[WHAT YOU HAVE TO DO]
Reproduce, from the lines below, exactly the stretch that begins at the line containing "Q: What does p.Glu29Gly do to affinity?" and ends at the line containing "A: It lowers", both included.

(Excerpts from a dataset)
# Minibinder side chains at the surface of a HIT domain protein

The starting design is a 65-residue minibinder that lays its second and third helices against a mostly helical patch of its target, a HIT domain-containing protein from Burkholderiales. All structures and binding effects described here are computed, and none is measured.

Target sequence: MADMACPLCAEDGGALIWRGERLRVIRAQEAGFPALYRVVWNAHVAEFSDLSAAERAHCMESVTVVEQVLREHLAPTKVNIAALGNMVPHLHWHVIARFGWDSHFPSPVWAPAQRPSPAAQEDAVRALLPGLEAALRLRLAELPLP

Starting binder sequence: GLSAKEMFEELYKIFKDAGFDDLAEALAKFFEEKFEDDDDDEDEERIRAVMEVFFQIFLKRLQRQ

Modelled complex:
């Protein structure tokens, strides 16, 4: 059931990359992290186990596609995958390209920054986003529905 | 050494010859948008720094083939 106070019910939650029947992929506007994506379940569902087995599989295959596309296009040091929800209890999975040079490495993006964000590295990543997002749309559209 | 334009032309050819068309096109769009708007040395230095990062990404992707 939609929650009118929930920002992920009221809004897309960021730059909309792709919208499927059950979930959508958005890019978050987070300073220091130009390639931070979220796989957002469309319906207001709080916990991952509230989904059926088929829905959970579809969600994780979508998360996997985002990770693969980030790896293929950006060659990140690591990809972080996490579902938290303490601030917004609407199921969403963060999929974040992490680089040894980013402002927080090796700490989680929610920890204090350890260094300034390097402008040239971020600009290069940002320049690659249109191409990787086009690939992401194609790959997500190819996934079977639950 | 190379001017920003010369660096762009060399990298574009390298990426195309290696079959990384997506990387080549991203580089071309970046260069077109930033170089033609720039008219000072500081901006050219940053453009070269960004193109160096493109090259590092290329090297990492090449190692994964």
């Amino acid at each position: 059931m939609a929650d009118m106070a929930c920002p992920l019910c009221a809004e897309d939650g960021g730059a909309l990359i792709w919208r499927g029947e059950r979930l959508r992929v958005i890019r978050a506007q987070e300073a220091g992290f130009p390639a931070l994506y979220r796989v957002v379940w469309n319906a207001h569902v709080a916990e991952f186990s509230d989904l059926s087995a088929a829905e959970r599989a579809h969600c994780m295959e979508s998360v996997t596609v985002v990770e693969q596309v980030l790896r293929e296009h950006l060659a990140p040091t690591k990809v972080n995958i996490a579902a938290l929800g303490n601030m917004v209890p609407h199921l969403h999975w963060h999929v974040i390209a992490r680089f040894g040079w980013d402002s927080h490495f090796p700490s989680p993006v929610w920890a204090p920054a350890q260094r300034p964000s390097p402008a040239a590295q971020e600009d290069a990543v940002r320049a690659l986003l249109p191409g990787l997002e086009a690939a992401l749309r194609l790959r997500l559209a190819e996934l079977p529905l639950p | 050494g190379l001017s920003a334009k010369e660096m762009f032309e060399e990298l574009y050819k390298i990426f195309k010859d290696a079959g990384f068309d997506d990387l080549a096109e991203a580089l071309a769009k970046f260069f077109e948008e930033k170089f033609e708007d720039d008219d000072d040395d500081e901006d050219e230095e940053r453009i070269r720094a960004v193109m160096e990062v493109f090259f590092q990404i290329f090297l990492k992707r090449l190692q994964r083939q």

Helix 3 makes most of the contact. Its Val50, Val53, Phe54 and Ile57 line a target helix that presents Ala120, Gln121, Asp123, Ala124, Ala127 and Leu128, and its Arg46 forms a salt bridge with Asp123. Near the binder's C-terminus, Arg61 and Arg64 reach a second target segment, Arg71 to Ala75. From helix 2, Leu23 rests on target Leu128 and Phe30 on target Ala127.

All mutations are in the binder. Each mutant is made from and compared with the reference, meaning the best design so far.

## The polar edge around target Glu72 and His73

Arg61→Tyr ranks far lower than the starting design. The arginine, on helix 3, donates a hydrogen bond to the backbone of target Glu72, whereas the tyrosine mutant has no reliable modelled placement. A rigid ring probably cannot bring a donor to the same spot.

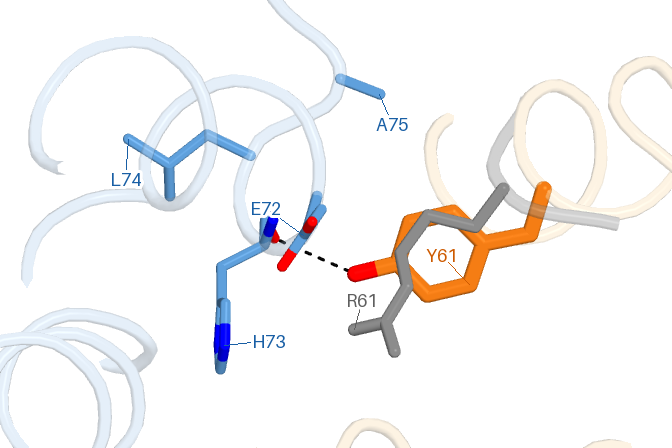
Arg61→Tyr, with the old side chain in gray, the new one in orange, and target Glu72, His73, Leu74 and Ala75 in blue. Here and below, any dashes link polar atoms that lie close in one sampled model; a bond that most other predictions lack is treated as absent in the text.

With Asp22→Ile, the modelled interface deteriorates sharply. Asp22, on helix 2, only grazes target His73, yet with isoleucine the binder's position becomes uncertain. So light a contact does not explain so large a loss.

--

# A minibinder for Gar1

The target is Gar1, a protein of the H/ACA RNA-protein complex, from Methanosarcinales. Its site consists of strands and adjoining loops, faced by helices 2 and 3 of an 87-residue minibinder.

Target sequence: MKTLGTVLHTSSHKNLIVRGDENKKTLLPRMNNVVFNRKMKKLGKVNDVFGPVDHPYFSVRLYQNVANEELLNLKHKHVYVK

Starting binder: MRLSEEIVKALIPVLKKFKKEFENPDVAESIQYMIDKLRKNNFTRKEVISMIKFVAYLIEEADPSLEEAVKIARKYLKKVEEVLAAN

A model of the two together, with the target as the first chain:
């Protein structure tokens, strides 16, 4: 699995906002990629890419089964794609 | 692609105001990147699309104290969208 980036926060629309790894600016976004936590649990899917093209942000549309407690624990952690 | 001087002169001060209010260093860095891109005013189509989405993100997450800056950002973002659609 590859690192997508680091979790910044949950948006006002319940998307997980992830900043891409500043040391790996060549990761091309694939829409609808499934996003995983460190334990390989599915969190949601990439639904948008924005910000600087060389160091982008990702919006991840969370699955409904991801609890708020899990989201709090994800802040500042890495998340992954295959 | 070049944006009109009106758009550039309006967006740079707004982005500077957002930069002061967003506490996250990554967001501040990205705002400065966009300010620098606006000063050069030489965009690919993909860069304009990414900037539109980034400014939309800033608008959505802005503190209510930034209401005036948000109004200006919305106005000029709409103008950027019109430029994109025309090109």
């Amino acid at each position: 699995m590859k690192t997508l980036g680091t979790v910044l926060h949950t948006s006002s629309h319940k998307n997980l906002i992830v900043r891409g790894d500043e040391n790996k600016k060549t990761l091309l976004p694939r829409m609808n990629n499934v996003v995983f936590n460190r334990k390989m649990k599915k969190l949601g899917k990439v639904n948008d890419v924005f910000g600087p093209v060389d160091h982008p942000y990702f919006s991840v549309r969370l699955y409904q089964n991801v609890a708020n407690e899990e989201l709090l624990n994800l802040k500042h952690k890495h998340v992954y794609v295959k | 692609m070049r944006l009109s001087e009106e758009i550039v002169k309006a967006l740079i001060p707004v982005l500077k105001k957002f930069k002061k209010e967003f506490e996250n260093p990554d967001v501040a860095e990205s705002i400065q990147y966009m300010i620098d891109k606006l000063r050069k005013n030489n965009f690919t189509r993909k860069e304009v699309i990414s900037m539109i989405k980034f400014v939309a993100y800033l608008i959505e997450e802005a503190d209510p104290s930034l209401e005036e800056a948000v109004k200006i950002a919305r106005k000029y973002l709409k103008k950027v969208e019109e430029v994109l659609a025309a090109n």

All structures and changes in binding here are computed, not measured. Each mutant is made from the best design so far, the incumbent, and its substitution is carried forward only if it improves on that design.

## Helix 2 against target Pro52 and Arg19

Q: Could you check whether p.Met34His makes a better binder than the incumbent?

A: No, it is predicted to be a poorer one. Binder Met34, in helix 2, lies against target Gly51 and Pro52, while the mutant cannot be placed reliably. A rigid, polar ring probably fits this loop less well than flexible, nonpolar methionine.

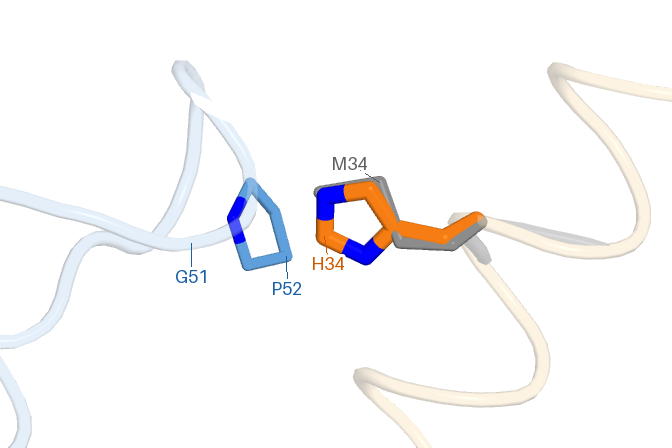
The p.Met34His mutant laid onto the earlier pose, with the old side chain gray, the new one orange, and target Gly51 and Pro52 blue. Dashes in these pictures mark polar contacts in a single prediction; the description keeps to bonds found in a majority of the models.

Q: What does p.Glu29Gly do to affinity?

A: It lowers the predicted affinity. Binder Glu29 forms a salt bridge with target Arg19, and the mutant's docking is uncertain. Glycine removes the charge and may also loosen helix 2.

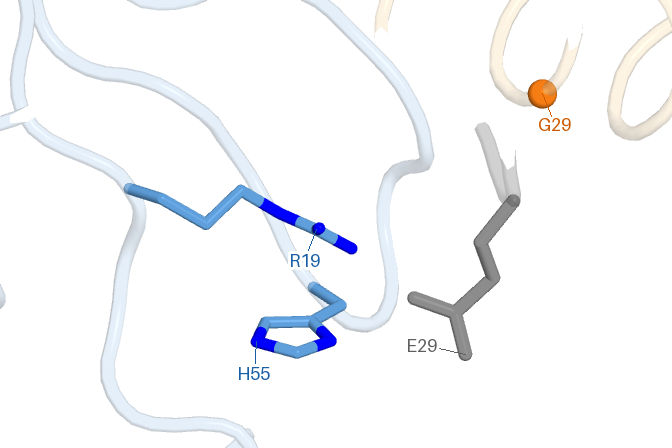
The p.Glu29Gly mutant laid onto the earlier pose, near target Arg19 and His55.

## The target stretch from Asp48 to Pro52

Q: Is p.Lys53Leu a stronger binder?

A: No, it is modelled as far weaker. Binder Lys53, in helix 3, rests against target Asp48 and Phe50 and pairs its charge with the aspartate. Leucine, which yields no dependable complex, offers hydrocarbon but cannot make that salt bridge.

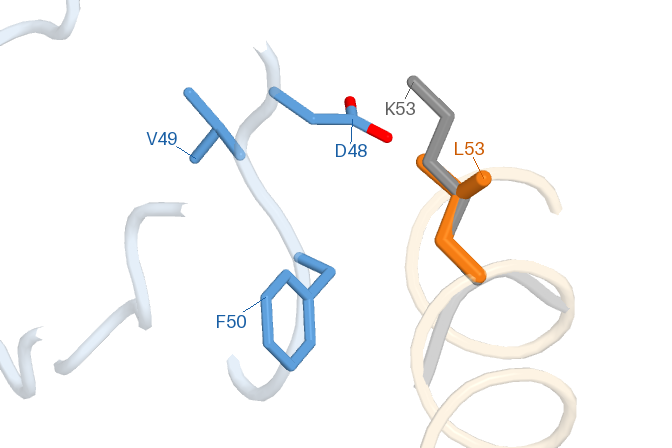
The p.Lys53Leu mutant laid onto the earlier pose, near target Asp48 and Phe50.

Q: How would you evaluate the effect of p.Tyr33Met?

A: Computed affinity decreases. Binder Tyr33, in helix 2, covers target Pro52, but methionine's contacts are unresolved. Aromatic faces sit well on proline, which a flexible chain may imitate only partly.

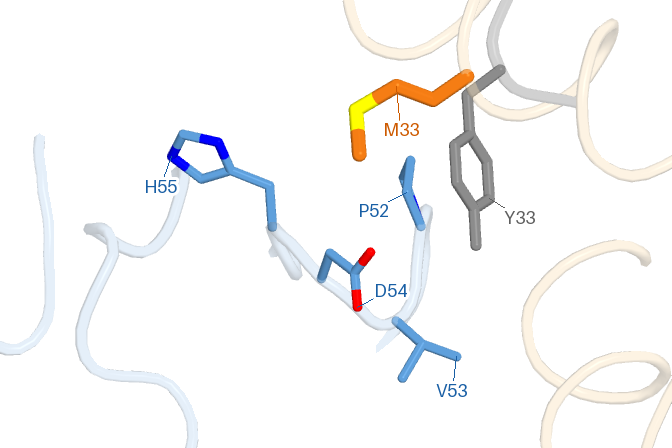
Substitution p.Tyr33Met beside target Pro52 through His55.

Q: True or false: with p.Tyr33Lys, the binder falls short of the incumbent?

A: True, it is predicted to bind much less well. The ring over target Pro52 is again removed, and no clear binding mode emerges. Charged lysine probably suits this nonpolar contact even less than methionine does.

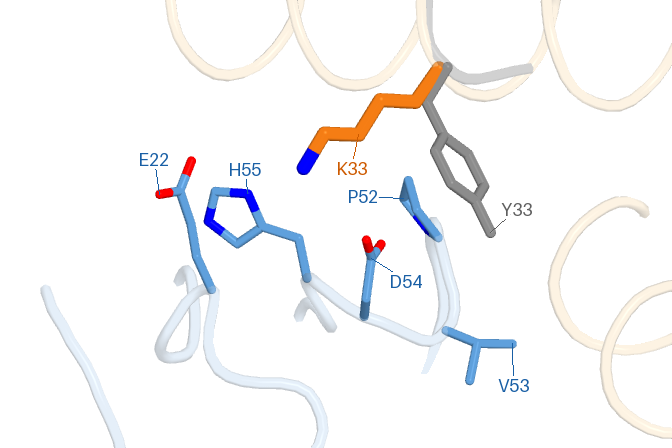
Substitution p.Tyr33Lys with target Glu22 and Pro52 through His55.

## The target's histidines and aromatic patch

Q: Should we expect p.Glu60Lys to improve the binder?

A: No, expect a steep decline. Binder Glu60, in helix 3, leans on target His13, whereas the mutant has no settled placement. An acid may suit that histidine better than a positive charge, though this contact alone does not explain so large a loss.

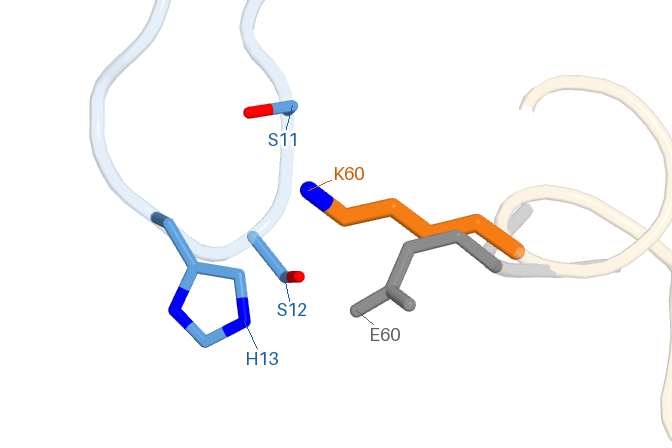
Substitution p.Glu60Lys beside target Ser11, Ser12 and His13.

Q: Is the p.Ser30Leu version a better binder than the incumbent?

[YOUR SOLUTION]
Q: What does p.Glu29Gly do to affinity?

A: It lowers the predicted affinity. Binder Glu29 forms a salt bridge with target Arg19, and the mutant's docking is uncertain. Glycine removes the charge and may also loosen helix 2.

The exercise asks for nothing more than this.